━━━━━ DATASET CONTENT ━━━━━

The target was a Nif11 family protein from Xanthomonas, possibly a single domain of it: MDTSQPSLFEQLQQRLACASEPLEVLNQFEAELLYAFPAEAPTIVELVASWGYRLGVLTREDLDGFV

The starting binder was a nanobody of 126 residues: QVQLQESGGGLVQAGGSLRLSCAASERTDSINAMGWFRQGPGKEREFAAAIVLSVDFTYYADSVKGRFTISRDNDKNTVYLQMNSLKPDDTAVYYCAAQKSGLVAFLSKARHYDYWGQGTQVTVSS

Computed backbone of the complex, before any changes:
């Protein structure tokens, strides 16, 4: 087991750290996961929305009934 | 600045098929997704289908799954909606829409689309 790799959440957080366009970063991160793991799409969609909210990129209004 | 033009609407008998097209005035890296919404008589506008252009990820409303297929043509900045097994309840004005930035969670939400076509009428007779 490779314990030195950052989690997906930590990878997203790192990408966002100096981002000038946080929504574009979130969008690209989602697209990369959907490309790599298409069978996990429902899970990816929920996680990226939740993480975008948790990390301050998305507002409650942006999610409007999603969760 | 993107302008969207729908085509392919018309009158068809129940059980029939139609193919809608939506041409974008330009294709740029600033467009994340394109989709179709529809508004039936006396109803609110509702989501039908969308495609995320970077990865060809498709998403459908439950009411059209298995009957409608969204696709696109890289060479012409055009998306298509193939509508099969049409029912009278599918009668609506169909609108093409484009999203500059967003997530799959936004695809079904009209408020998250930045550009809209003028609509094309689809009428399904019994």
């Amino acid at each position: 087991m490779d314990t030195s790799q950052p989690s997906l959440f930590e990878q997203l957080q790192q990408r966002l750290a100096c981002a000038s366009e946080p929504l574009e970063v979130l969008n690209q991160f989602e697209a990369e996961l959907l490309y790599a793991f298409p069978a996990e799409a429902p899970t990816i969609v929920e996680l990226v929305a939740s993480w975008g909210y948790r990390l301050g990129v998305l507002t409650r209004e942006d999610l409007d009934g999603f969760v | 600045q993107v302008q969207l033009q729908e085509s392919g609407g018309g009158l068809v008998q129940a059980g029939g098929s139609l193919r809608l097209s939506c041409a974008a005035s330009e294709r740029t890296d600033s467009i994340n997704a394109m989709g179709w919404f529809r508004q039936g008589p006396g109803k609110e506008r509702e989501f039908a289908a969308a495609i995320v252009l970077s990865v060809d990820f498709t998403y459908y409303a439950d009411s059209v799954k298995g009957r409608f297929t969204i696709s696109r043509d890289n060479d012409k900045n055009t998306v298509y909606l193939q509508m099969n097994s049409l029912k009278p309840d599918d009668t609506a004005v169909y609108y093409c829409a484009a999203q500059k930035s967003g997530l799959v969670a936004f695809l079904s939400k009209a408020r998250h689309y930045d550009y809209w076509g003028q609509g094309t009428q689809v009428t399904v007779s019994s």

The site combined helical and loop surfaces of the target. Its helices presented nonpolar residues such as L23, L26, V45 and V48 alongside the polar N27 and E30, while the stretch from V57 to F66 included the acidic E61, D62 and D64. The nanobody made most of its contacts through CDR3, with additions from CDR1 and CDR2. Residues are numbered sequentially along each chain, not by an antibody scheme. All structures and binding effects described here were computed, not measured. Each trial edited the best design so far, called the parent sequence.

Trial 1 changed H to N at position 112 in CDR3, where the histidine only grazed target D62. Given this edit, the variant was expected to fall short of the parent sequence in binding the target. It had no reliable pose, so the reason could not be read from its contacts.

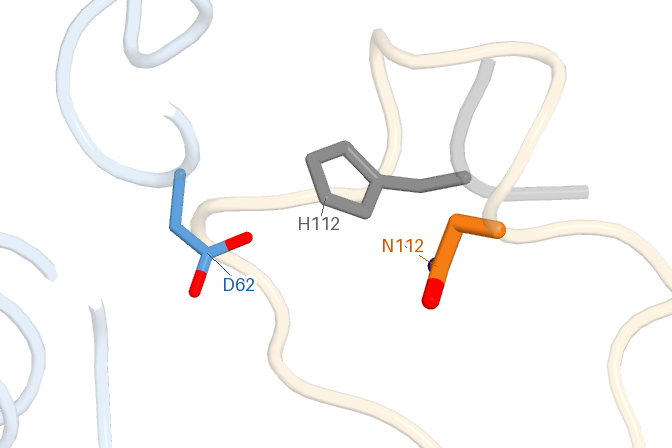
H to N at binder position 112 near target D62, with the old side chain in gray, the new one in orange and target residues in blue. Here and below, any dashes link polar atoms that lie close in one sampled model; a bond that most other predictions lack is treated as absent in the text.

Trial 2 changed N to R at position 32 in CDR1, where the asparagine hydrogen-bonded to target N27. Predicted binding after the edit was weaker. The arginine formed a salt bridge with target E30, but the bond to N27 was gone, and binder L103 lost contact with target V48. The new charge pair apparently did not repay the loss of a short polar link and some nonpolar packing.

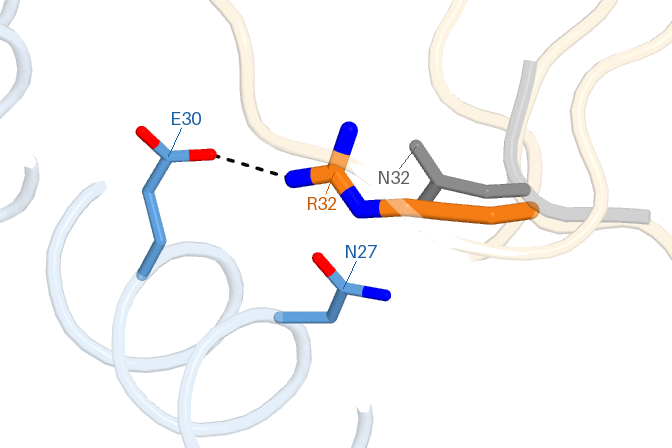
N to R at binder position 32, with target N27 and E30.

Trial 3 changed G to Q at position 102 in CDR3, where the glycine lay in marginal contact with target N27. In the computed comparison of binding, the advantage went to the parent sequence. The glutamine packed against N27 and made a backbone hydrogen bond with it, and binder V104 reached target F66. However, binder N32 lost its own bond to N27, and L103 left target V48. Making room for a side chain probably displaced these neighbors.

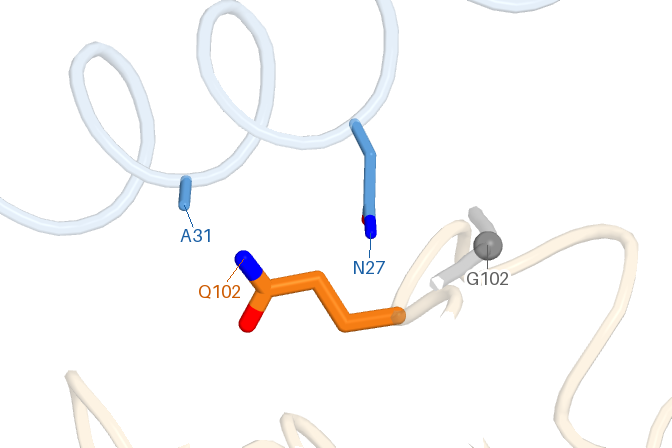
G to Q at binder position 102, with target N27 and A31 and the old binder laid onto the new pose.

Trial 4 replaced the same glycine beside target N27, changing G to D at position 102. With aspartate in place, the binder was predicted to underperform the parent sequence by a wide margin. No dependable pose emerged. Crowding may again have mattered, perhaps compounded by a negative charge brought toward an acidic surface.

━━━━━

Copy, please, exactly the lines that start at the first line of the data and end at the line containing "Computed backbone of", both kept and no others.

EXERCISE RESULT →
The target was a Nif11 family protein from Xanthomonas, possibly a single domain of it: MDTSQPSLFEQLQQRLACASEPLEVLNQFEAELLYAFPAEAPTIVELVASWGYRLGVLTREDLDGFV

The starting binder was a nanobody of 126 residues: QVQLQESGGGLVQAGGSLRLSCAASERTDSINAMGWFRQGPGKEREFAAAIVLSVDFTYYADSVKGRFTISRDNDKNTVYLQMNSLKPDDTAVYYCAAQKSGLVAFLSKARHYDYWGQGTQVTVSS

Computed backbone of the complex, before any changes:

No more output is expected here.